◆ Data excerpts ◆
[Start of Attachment]
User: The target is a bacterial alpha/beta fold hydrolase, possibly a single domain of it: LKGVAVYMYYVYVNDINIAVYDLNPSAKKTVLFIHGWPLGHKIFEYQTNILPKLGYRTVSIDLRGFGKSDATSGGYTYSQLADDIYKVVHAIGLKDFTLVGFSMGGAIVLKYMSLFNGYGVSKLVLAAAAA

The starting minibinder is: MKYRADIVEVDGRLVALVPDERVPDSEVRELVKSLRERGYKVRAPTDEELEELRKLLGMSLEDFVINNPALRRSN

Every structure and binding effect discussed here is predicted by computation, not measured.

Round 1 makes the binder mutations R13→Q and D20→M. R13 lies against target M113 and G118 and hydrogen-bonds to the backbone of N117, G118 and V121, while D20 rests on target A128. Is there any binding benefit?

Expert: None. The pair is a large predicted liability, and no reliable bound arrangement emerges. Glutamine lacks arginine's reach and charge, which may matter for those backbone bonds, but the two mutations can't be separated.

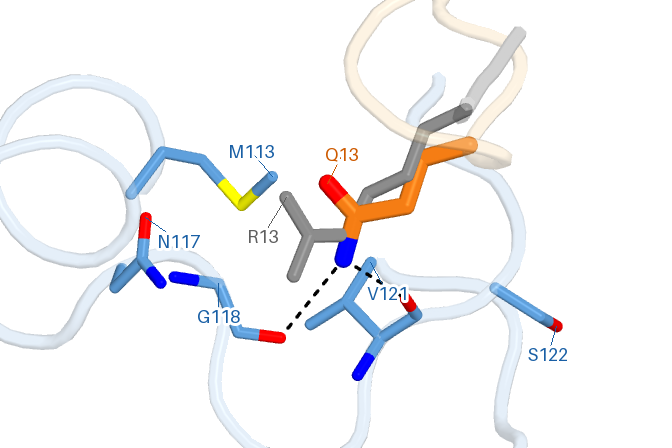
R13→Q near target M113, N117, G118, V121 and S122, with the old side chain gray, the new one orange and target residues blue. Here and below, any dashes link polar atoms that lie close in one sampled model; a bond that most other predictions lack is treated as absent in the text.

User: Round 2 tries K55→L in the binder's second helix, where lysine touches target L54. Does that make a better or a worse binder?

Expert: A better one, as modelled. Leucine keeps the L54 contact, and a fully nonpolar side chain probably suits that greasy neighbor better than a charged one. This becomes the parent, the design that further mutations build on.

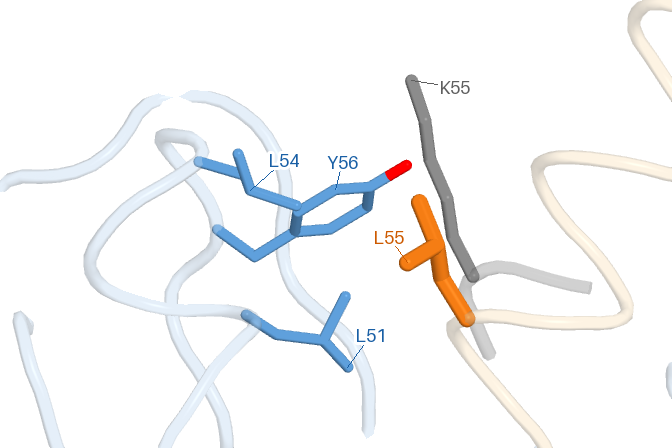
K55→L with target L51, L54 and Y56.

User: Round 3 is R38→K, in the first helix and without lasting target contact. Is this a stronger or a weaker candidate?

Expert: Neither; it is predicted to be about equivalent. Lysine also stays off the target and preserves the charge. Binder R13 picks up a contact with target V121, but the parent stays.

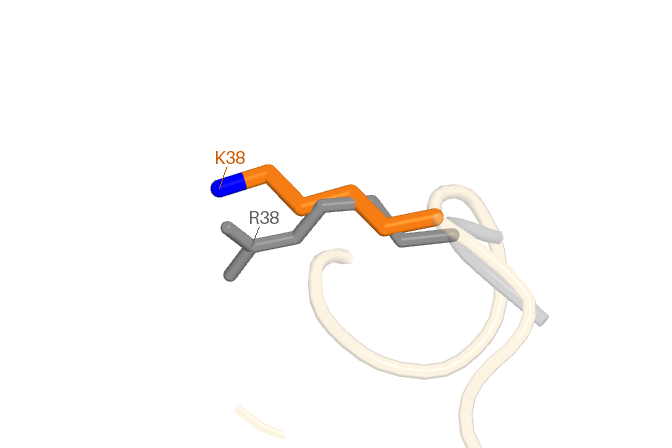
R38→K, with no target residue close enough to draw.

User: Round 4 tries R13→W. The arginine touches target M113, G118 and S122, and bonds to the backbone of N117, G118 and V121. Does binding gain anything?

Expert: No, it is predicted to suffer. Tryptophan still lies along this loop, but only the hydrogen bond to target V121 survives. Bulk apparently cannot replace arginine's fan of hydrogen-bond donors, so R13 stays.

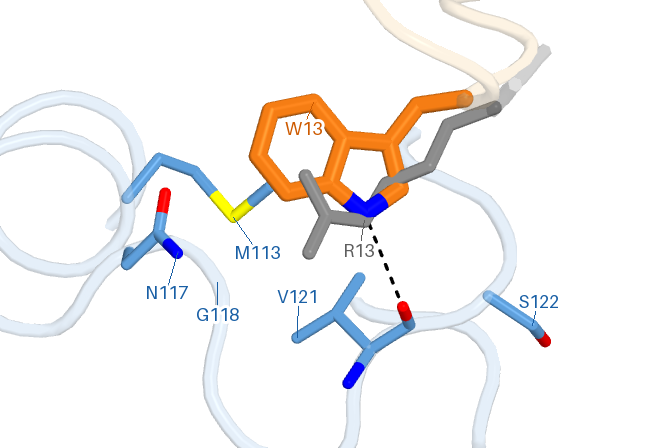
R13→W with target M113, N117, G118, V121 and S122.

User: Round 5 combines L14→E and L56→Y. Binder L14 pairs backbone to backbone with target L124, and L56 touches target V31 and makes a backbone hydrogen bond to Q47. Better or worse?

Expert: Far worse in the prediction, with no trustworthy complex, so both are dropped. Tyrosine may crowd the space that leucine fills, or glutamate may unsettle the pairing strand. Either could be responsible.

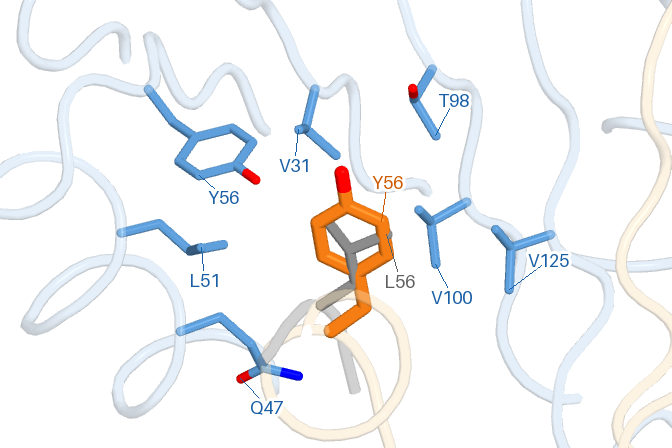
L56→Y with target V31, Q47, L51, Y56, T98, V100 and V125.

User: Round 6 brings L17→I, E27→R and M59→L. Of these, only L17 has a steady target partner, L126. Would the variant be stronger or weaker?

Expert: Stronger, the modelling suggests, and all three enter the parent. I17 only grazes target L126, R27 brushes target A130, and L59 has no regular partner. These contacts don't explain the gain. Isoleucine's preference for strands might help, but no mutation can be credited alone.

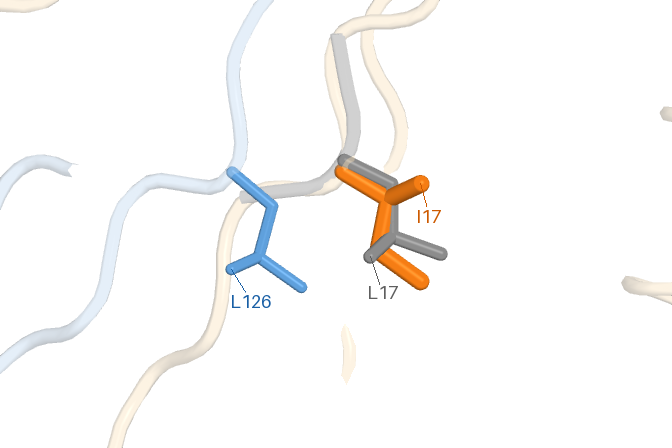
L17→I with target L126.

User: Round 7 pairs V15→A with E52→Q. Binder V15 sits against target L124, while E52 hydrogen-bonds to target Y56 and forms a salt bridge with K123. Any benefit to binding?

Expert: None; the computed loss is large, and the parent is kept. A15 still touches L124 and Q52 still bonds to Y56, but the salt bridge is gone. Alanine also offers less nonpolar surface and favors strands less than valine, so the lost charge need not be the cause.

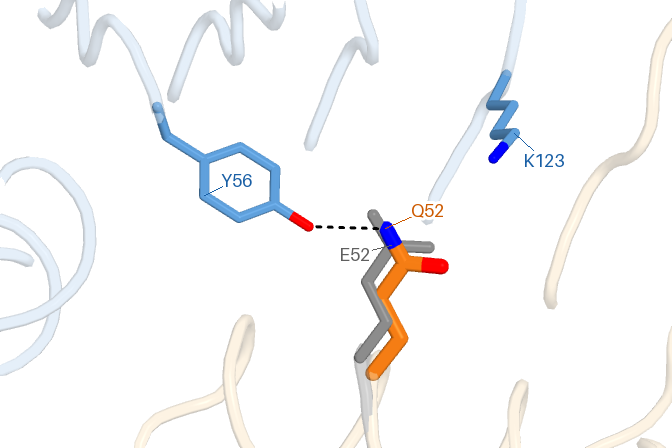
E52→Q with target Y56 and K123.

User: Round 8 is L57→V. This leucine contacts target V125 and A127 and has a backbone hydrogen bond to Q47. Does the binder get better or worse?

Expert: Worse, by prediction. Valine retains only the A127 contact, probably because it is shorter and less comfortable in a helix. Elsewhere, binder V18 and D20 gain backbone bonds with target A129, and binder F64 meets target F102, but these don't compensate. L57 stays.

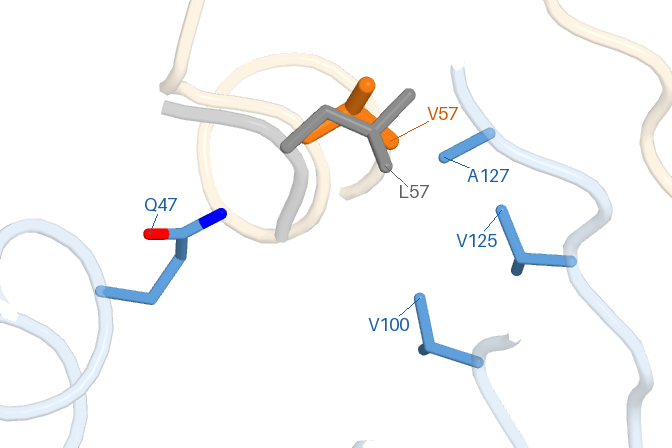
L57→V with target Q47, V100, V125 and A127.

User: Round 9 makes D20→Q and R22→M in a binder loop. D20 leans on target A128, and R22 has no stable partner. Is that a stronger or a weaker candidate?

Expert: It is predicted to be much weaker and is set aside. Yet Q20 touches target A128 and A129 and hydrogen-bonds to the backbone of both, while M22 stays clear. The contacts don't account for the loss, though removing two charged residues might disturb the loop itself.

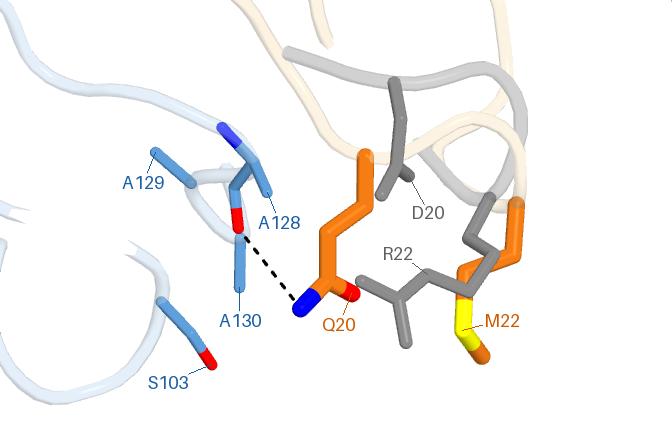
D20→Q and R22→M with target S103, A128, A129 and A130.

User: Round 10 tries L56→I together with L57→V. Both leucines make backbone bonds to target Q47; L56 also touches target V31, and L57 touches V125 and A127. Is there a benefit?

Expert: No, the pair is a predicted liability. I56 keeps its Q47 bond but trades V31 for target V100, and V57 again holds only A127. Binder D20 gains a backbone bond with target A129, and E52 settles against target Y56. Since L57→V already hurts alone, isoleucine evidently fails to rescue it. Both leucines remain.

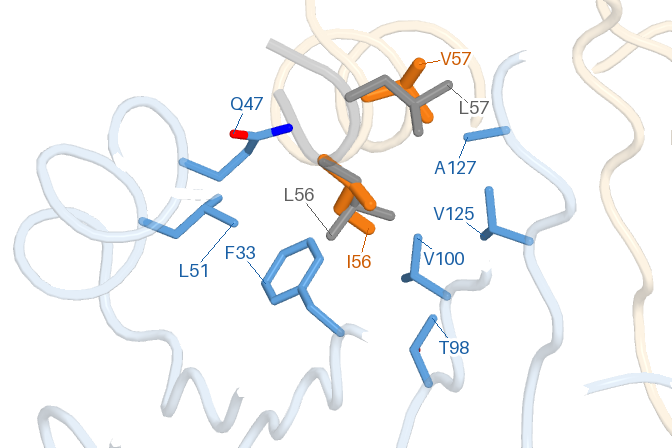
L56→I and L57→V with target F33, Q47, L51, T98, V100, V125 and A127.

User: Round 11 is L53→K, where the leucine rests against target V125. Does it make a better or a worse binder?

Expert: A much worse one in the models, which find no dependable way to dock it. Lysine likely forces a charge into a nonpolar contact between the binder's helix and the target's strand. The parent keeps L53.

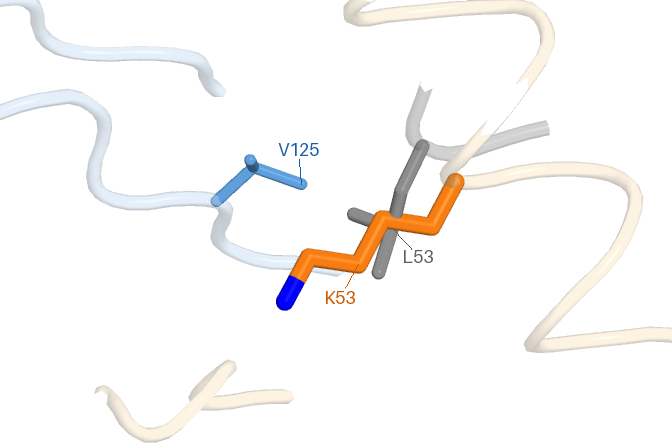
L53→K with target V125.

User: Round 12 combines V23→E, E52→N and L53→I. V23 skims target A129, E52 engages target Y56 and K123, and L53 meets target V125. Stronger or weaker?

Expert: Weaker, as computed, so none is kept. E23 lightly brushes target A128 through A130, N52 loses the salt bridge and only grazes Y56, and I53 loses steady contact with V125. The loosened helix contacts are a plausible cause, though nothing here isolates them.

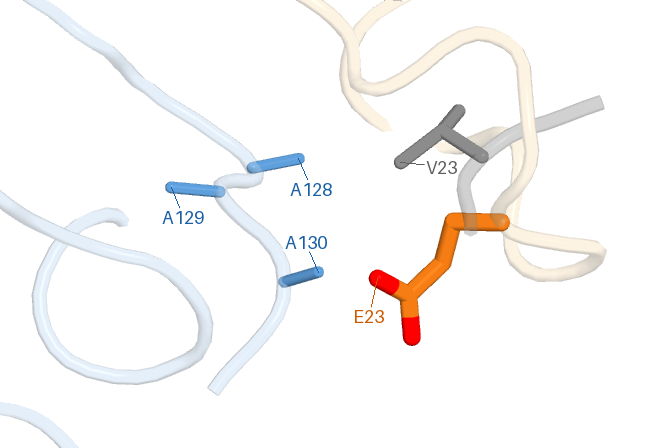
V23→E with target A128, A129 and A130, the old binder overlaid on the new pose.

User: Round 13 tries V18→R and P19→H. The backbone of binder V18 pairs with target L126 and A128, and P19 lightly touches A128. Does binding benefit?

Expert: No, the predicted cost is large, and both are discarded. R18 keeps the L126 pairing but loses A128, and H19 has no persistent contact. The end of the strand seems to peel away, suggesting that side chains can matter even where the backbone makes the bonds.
[End of Attachment]
◆ The problem ◆
Using the records above, print exactly the lines between the ones containing "User: Round 4" and "L56→Y with target", inclusive, and nothing else; no pictures.

◆ Exercise output ◆
User: Round 4 tries R13→W. The arginine touches target M113, G118 and S122, and bonds to the backbone of N117, G118 and V121. Does binding gain anything?

Expert: No, it is predicted to suffer. Tryptophan still lies along this loop, but only the hydrogen bond to target V121 survives. Bulk apparently cannot replace arginine's fan of hydrogen-bond donors, so R13 stays.

R13→W with target M113, N117, G118, V121 and S122.

User: Round 5 combines L14→E and L56→Y. Binder L14 pairs backbone to backbone with target L124, and L56 touches target V31 and makes a backbone hydrogen bond to Q47. Better or worse?

Expert: Far worse in the prediction, with no trustworthy complex, so both are dropped. Tyrosine may crowd the space that leucine fills, or glutamate may unsettle the pairing strand. Either could be responsible.

L56→Y with target V31, Q47, L51, Y56, T98, V100 and V125.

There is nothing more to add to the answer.